My recipes are meant to be shared and enjoyed. I welcome you to re-post my recipes and text. I ask only that you credit me and include a link to my blog if you post any of my content.

Thursday, January 27, 2011

Plunging Headlong Into Charcuterie ... Homemade, Home-Smoked Bacon

Check out this peppery, smoky, sizzling greatness!
 I love all things salted, cured, and preserved ... and I love pork ... therefore, I love Charcuterie!

We've dabbled over the years at smoking salmon, chicken, and turkey, and in the more complicated and sophisticated realm of curing pancetta and curing and smoking our own bacon.  I finally invested in this amazing cookbook:

I'm so in love with this cookbook.  If you are enamored (as am I) with the art of salting, curing, aging, smoking, preserving food, this cookbook is your Bible, a must-have.

Although I like to consider home-curing and home-smoking bacon and other delectables to be so 2011, so avant garde, I remember my daddy talking about his youth, when slaughtering a pig was a routine part of survival in rural life.  They would hang the various pork cuts in the smokehouse to cure, and they dropped pieces of the pork skin into hot oil, creating the treasured delicacy "cracklings," like what we call pork rinds or chicharonnes. 

There's a Biblical passage in Ecclesiastes that says, "There is nothing new under the sun."  No words could be more appropriate.  When we smoke our own bacon, we're not reinventing the wheel, folks; we're simply getting back to our roots.

Yummo, look at all this beautiful pork belly just waiting to fulfill its bacon destiny!

I was lucky enough to find large, bone-in pork belly portions.  And as a bonus I got to practice my meat fabrication skills.  I think that's the culinary school term for having a lot of fun butchering meat, meat fabrication.  I removed the rib sections from the pork bellies, reserving the ribs for another use, which I'll detail in a later post.

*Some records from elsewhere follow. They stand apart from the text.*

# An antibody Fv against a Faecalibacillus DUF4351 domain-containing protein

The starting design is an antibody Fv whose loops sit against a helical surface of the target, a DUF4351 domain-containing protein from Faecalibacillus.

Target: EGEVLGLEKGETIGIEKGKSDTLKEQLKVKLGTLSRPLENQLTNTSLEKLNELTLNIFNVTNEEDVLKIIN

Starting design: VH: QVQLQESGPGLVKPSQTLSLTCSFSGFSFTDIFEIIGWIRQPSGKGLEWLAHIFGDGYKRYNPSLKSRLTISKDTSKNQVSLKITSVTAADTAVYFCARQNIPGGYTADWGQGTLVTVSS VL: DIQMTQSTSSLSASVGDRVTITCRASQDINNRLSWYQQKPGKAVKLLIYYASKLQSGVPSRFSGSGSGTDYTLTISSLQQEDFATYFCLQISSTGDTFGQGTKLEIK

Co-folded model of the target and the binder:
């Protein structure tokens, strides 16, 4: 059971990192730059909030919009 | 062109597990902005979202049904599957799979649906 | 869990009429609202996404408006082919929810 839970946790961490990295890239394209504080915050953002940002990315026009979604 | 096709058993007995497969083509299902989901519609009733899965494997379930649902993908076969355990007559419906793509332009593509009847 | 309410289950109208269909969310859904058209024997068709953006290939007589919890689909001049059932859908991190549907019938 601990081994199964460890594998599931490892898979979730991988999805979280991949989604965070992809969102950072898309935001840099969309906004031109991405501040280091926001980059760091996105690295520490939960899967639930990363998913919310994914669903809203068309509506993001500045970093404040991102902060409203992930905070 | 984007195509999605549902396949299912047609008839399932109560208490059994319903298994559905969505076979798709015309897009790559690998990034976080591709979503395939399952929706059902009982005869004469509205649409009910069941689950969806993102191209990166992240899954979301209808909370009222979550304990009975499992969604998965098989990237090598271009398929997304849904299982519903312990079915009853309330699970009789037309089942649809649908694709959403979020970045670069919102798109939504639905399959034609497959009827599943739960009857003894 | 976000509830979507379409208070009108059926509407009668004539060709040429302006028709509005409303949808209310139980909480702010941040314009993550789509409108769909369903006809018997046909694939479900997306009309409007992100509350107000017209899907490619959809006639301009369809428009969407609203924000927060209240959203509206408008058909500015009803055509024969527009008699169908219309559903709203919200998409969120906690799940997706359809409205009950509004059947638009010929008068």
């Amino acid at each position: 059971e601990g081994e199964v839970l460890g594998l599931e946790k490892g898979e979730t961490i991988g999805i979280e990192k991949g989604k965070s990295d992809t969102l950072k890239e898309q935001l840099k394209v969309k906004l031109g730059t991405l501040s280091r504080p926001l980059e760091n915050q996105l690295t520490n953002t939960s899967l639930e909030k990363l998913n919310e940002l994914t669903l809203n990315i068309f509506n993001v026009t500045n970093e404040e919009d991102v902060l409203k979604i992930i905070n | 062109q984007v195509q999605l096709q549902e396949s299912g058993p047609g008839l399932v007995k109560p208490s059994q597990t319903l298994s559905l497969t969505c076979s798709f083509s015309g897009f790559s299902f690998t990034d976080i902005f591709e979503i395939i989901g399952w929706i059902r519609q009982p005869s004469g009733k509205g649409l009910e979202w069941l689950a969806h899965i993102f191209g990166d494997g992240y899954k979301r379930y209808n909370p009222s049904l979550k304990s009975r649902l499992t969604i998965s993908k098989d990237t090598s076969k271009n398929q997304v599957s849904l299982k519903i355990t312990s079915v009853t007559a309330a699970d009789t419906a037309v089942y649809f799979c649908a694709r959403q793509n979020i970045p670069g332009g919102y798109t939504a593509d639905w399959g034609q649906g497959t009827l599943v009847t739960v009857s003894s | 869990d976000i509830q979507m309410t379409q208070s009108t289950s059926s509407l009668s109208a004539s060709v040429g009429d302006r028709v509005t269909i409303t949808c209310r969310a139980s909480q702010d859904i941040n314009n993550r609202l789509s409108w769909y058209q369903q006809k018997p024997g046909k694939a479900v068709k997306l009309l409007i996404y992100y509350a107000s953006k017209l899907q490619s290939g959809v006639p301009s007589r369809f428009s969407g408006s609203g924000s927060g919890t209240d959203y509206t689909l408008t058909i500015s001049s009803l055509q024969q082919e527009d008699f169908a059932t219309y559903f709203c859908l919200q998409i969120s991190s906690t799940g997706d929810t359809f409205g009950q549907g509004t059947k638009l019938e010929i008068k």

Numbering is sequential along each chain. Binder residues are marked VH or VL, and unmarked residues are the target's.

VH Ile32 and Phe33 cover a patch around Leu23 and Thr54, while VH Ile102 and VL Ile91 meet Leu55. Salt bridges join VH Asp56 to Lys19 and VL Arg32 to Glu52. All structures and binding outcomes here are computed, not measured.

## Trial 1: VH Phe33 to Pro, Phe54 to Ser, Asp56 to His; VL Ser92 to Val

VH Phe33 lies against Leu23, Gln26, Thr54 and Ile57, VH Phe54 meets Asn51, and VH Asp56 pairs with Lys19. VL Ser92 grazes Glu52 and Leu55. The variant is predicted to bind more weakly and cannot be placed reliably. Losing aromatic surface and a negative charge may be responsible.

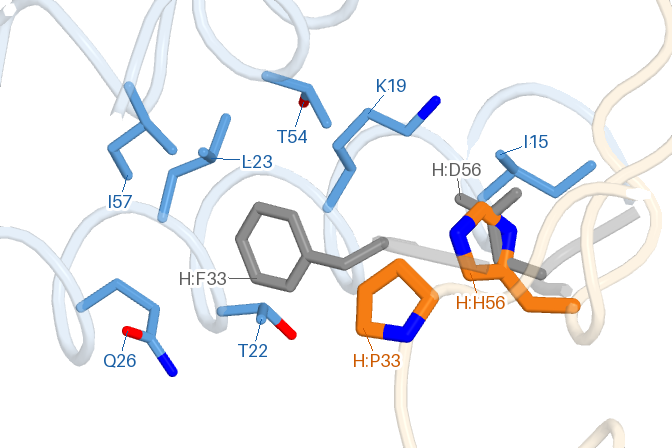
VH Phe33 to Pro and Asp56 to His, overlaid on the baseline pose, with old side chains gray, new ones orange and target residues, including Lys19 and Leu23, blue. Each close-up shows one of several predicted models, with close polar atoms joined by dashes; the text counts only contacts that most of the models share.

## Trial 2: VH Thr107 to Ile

You only need a couple of specialized items to make your own bacon.  You need pink salt, a special salt made for curing and preserving (look for sources online) and it's best to use a food scale for accuracy in weighing your ingredients (you can find very inexpensive food scales -- I found this one at Wal-Mart for around $20).

Basic Dry Cure For Bacon

1 pound/450 grams kosher salt
8 ounces/225 grams sugar
2 ounces/50 grams pink salt


One 3- to 5-pound slab pork belly, skin on
Basic Dry Cure for dredging

Trim the belly so that its edges are neat and square.  Spread the dry cure on a baking sheet.  Press all sides of the belly onto the cure to give it a thick uniform coating.

Place the belly in a 2-gallon ziploc bag.  Refrigerate for 7 days, flipping the bag over to redistribute the liquid that will accumulate every other day.

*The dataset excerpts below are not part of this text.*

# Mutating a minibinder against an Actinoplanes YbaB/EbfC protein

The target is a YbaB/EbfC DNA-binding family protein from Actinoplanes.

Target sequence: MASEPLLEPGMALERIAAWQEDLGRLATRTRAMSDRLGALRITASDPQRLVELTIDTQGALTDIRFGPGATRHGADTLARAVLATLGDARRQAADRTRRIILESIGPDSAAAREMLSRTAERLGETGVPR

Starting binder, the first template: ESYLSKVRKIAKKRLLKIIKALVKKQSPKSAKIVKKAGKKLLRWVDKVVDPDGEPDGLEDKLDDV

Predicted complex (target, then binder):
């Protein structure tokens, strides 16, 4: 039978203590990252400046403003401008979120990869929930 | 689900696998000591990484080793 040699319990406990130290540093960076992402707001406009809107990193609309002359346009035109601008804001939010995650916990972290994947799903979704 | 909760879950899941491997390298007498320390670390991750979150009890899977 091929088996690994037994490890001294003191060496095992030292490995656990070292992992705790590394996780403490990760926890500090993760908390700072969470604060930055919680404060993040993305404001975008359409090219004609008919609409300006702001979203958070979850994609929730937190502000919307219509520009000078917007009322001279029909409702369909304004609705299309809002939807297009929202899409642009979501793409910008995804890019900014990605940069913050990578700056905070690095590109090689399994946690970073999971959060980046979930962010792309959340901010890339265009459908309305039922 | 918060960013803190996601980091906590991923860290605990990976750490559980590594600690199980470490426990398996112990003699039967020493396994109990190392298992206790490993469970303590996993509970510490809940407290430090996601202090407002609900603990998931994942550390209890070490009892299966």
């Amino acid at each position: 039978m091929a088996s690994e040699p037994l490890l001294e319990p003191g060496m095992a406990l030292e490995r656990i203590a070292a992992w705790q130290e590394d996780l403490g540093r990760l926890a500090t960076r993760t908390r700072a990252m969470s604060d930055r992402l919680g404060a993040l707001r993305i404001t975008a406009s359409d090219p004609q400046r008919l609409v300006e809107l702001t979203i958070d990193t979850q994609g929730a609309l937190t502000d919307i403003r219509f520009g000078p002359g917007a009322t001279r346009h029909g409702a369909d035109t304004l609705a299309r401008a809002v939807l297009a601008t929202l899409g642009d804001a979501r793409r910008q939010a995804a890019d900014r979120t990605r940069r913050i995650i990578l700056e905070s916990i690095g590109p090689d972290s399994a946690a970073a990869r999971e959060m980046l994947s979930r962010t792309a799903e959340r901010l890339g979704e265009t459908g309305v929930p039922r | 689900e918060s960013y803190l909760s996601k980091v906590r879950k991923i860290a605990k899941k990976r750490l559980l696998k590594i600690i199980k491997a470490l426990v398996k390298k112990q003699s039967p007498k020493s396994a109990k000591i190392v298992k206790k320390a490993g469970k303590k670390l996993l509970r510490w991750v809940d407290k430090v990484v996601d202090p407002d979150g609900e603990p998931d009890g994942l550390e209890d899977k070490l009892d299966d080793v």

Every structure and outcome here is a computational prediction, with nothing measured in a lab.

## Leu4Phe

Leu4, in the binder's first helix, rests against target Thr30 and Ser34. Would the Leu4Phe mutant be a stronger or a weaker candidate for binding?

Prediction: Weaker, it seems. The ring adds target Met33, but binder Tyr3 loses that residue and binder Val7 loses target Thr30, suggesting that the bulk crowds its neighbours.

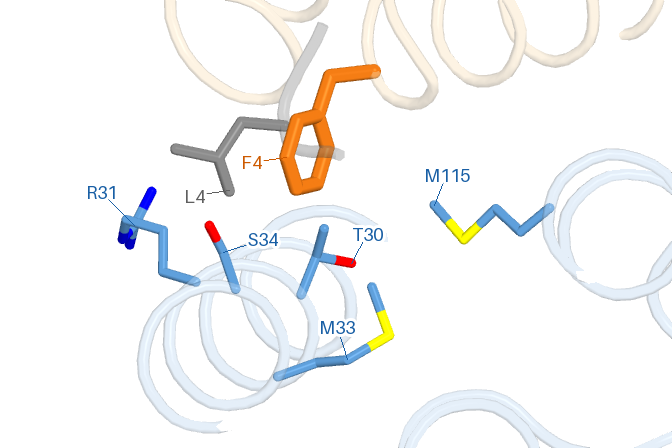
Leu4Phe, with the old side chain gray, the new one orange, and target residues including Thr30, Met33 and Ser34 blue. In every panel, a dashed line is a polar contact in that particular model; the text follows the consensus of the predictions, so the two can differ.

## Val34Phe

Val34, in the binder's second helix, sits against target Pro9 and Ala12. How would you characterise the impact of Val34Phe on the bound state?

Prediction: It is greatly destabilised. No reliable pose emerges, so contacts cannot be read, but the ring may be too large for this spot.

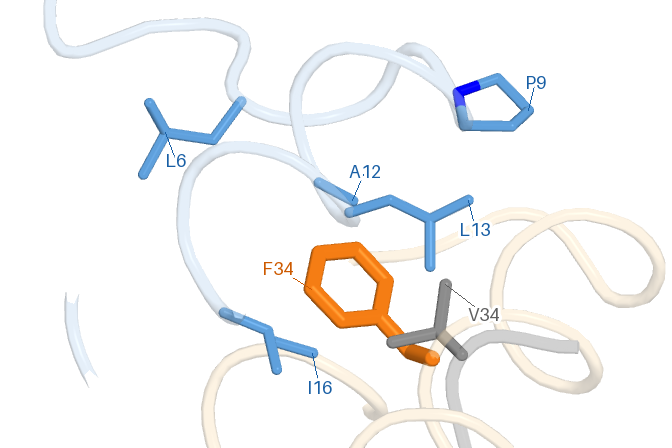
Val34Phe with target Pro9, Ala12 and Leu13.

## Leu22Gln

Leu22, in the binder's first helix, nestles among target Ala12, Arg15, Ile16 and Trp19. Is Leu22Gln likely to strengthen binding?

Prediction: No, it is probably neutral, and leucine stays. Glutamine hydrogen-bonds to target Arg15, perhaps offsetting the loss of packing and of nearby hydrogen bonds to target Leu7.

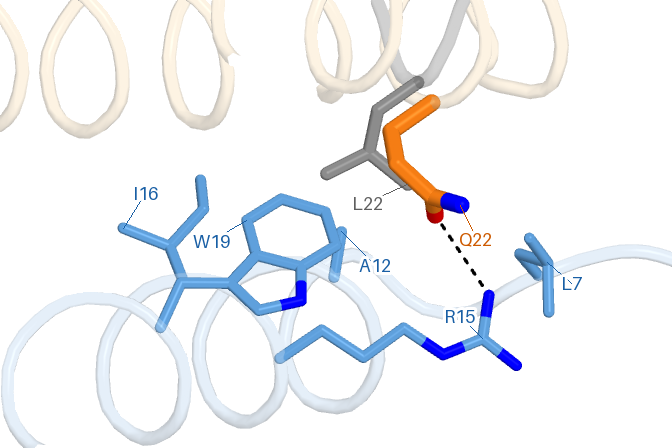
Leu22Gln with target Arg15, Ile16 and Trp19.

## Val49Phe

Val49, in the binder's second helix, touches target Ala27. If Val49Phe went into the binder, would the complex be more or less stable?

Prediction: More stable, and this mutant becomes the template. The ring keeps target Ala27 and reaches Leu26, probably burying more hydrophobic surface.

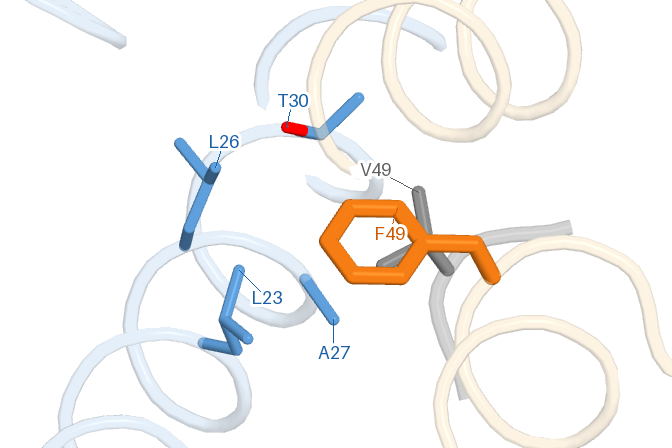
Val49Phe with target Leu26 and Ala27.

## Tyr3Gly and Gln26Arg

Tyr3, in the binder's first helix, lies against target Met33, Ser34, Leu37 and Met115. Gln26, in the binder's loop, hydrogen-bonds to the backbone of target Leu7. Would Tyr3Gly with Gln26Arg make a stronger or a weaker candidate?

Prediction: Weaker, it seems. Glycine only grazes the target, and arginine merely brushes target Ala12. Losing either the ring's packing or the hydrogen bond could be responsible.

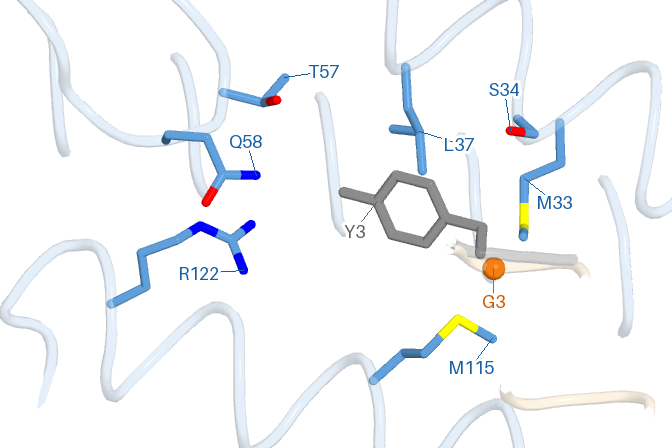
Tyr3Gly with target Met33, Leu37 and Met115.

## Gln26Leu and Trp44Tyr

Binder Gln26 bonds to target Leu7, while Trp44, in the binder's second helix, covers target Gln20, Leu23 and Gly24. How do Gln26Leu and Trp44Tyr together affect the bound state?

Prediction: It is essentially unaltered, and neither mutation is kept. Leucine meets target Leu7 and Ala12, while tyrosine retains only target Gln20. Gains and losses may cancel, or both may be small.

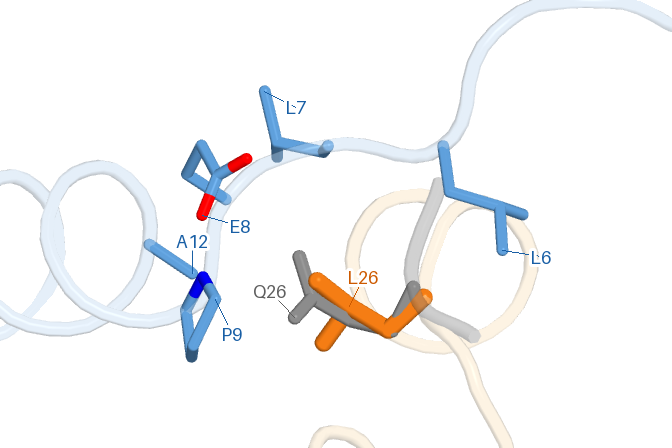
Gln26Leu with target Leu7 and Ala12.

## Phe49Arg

After 7 days, check the belly for firmness.  If it feels firm at the thickest point, it's cured.  If it still feels squishy,  refirigerate it for up to 2 more days, checking it every day.

Remove the belly from the cure, rinse thorougly, and pat dry with paper towels.  Let the bacon rest in the refrigerator, covered, for up to 3 days.

We made one slab of regular bacon and one slab of pepper bacon.  For the pepper bacon, we pressed cracked black peppercorns into one of the pork belly slabs after rinsing.

Prepare the fire in your smoker and smoke the bacon with wood of your choice, such as apple wood, at a very low heat until bacon reaches 150 degrees.

The easiest time to remove the skin is while the bacon is still warm from the smoker.  Be sure to save the smoky skin to flavor a pot of beans.

Both the regular and the pepper bacon are good, but the pepper bacon is probably the best bacon I've ever tasted.

1 comment:

  1. Thanks for posting this...I have used Ruhlman's recipe for bacon several times, but now want to try peppered bacon. I thought it was more complicated than that.
    I agree with you this book is the bible of charcuterie. I look forward to trying more recipes from it.